REPUBLIKA.CO.ID, DEPOK -- KPAI mencatat ada kenaikan kasus pelanggaran hak anak pada triwulan 2016 dibanding tahun lalu pada periode yang sama. Kenaikan angka tersebut menunjukan tingkat permasalahan anak terlalu kompleks.
Secara umum trend aduan kasus-kasus pelanggaran anak di KPAI meningkat. "Kami launching data per triwulan pertama 2016 meningkat paling tinggi masih DKI Jakarta. Kota Depok cukup tinggi di antara kota penyangga lainnya," ujar Ketua KPAI Asrorun Ni’am Sholeh di Depok, Jumat (15/4).

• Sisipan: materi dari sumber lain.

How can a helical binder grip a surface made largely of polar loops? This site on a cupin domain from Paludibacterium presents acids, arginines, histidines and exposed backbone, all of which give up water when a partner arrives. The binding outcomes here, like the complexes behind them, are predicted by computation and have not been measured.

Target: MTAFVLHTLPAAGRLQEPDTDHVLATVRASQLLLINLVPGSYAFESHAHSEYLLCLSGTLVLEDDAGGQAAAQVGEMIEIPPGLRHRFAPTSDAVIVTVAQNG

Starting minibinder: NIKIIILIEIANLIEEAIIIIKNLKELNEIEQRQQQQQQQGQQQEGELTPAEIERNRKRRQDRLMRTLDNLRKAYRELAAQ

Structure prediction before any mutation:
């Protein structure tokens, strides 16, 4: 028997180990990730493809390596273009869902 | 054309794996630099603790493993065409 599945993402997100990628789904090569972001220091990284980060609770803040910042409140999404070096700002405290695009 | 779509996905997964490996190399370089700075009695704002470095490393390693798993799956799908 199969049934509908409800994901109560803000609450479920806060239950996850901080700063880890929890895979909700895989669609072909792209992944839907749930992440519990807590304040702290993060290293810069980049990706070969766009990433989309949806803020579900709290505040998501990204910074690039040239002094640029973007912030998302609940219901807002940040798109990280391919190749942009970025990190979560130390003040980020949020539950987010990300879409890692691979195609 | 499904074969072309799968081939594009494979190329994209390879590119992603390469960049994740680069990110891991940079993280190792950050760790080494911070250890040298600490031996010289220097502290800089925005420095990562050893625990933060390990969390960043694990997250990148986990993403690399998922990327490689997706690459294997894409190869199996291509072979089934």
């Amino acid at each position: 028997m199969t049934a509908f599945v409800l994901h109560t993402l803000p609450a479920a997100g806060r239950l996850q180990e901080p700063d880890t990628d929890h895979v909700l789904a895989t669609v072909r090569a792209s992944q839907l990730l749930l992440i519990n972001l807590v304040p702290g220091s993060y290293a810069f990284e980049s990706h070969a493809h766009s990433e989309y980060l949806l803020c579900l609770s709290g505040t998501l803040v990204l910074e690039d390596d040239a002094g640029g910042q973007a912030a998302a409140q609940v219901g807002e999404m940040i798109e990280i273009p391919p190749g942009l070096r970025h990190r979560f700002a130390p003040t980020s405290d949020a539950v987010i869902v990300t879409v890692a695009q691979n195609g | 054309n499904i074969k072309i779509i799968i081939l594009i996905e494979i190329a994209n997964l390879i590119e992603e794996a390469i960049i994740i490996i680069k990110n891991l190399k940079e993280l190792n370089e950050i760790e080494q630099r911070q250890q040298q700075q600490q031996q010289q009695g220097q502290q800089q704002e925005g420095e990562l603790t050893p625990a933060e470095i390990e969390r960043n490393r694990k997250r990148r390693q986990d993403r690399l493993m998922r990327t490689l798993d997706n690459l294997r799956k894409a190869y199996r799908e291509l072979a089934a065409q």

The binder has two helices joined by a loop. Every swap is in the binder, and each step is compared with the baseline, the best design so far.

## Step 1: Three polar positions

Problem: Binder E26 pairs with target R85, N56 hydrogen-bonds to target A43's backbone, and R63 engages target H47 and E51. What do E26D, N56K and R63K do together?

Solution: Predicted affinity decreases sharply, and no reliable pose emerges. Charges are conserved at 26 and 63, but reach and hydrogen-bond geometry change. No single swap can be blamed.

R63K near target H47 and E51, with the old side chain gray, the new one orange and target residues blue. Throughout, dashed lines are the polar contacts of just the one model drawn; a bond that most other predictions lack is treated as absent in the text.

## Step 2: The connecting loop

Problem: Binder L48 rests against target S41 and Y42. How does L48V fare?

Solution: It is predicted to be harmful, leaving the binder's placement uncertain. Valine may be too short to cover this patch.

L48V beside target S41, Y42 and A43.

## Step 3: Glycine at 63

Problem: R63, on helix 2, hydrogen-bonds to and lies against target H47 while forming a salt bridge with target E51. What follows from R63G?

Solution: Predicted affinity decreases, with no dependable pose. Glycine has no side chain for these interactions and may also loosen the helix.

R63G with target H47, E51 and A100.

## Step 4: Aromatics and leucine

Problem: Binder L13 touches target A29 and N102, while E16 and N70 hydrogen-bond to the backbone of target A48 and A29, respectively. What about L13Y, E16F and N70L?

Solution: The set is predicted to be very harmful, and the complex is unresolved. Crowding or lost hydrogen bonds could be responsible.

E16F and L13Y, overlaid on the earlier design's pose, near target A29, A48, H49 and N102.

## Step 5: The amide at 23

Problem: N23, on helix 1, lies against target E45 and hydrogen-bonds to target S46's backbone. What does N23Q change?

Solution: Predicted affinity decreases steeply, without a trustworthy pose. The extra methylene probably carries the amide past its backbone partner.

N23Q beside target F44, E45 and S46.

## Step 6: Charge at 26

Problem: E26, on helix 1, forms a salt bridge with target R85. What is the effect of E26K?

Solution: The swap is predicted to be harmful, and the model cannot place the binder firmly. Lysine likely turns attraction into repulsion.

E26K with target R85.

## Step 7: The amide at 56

Diungkapkan Asrorun, pada triwulan pertama 2016, tercatat ada 645 kasus pelanggaran hak anak sampai 15 Maret 2016. Jumlah ini meningkat 15 persen dari tahun lalu.

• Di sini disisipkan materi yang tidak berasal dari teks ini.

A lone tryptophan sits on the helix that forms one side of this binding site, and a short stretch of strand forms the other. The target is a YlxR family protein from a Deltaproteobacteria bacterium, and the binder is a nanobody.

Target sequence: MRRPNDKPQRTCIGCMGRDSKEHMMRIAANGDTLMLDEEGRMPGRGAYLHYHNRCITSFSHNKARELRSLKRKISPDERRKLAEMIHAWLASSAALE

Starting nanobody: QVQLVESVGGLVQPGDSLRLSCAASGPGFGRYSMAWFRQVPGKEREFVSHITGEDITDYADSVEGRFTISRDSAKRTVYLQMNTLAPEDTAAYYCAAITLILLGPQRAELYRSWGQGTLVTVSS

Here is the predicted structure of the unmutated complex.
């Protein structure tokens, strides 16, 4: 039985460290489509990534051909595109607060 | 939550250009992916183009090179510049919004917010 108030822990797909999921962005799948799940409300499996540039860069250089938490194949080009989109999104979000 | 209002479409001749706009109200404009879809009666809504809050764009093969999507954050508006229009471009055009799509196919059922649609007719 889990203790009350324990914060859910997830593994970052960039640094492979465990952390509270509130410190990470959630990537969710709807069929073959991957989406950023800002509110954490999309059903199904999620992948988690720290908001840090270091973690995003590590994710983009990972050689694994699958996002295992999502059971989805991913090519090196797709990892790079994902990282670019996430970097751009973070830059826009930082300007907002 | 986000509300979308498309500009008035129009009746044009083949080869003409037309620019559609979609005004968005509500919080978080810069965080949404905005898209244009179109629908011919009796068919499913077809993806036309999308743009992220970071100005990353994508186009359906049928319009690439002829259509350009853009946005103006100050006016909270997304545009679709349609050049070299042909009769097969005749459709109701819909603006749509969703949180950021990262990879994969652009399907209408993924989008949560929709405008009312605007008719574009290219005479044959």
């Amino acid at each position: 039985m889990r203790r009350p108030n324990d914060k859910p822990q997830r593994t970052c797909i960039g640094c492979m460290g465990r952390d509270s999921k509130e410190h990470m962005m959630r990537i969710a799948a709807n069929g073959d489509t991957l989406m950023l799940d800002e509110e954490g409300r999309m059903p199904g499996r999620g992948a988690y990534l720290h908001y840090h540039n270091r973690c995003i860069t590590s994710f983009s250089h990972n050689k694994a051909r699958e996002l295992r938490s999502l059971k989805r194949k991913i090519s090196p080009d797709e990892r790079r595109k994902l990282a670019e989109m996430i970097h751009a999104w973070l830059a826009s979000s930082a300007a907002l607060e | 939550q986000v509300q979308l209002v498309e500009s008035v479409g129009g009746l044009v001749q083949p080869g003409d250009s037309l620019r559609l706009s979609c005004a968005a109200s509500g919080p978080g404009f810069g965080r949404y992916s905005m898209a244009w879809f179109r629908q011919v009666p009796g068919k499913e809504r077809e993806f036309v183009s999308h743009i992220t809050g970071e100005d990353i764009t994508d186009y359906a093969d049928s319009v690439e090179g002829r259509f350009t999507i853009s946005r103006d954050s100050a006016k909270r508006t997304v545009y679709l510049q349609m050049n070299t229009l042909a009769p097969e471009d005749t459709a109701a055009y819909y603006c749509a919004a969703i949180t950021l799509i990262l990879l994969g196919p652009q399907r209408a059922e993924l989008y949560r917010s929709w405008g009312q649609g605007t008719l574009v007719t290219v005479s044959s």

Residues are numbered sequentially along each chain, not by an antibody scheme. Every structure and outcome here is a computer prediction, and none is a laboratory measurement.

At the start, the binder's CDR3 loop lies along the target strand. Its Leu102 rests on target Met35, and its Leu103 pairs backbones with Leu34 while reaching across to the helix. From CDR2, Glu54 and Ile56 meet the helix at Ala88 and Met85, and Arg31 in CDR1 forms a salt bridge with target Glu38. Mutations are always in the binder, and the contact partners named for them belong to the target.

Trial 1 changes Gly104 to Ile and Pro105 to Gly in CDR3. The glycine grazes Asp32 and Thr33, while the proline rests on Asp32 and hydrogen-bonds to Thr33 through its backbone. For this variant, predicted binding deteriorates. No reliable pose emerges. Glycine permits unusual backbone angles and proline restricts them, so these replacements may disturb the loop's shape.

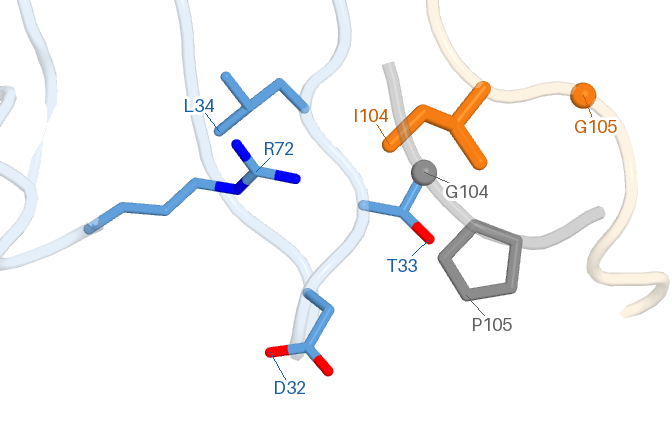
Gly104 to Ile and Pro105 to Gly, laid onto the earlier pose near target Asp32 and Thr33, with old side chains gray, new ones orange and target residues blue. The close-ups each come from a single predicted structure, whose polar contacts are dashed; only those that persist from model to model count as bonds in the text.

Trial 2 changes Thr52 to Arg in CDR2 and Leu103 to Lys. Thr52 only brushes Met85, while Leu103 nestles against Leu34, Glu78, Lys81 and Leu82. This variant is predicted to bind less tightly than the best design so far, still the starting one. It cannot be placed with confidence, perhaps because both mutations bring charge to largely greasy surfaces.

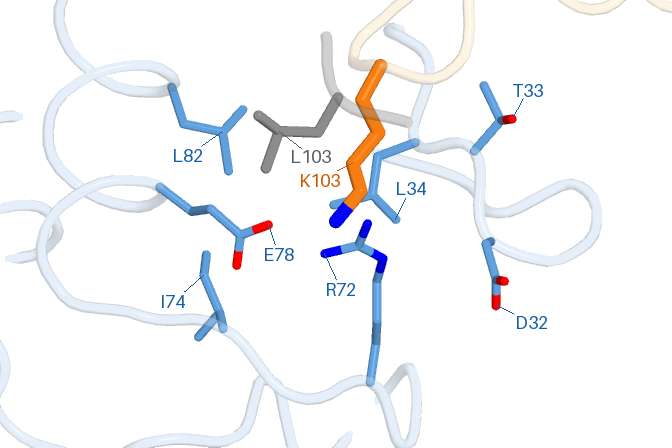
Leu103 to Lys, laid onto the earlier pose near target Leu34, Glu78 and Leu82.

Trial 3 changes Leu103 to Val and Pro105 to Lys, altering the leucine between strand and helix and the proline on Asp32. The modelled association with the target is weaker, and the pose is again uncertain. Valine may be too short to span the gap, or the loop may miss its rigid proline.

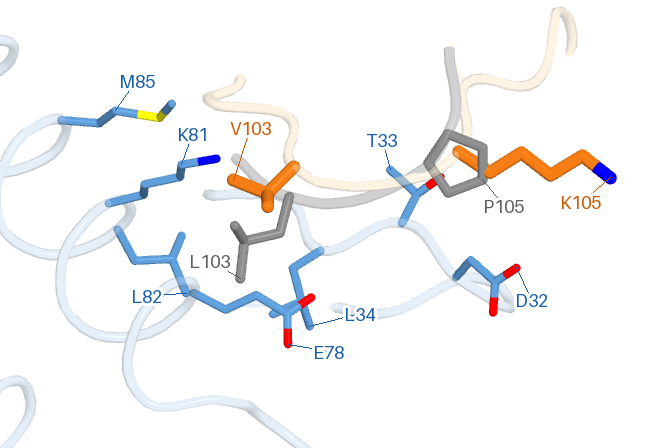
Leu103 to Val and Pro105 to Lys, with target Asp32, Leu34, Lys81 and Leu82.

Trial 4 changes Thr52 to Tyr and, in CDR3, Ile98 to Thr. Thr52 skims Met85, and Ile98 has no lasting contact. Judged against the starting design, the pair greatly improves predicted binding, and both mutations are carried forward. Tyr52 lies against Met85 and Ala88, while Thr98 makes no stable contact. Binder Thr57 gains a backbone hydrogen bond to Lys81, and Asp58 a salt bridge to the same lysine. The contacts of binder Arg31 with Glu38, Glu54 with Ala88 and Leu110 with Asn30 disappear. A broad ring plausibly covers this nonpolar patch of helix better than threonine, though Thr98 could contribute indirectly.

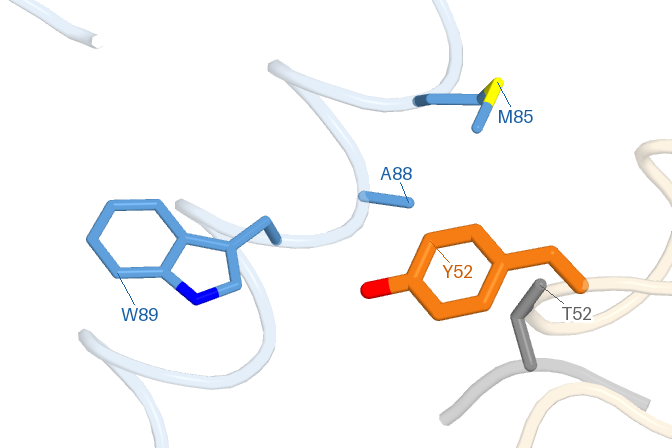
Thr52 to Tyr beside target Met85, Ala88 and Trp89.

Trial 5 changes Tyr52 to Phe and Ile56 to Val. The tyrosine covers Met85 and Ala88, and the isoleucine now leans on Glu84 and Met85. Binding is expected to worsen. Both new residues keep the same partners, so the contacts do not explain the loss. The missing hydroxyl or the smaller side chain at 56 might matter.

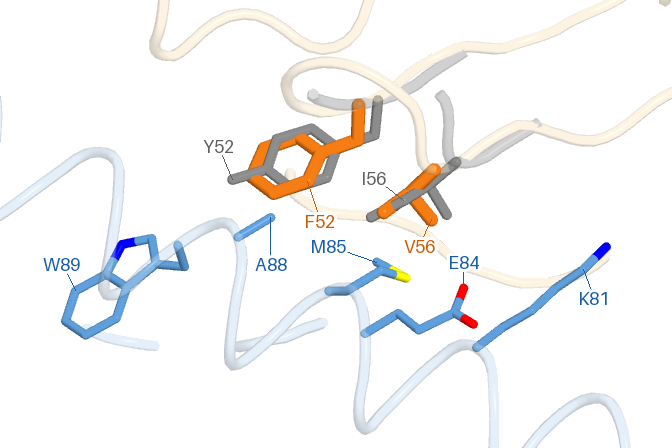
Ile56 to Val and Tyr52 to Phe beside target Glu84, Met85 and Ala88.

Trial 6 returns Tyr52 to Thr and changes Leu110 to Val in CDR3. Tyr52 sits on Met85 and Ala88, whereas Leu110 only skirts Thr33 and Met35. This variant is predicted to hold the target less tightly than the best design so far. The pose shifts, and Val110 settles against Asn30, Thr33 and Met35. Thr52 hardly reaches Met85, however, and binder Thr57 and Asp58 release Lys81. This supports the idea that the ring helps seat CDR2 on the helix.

"Dari itu 167 di antaranya yakni kasus Anak Berhadapan dengan Hukum (ABH). Ada anak pelaku pencabulan, bullying, pencurian, dan tindakan lain," ucap dia.
Kasus karena konflik keluarga dan pengasuhan alternatif sebanyak 152 kasus, terkait dengan rebutan kuasa asuh dan akses bertemu orang tua terhadap anak. Ada dua kemungkinan yakni keluarga tak harmonis dan faktor cerai atau konflik antar orang tua.
"Depok relatif tinggi permasalahannya sangat kompleks dari sisi kuantitas dan kualitasnya, menyita waktu seperti rebutan hak asuh dan adopsi," kata Asrorun.
Menurut Asrorun, kekerasan anak disebabkan faktor dominan kerentanan terhadap anak dimana selalu bermula dari keluarga yang rentan, keluarga broken home dimana tak punya komitmen dan kesadaran. Sehingga anak tidak mendapatkan role model sebagai teladan.
"Larinya ke narkoba atau free seks. Lalu yang menyedihkan tentu pelaku pelanggaran anak di awal tahun 2016 melibatkan public figure, artis dan politisi. salah satunya kasus SJ itu dampaknya cukup besar, lalu artis yang rebutan kuasa asuh anak di blow up itu juga dampaknya cukup besar," jelasnya.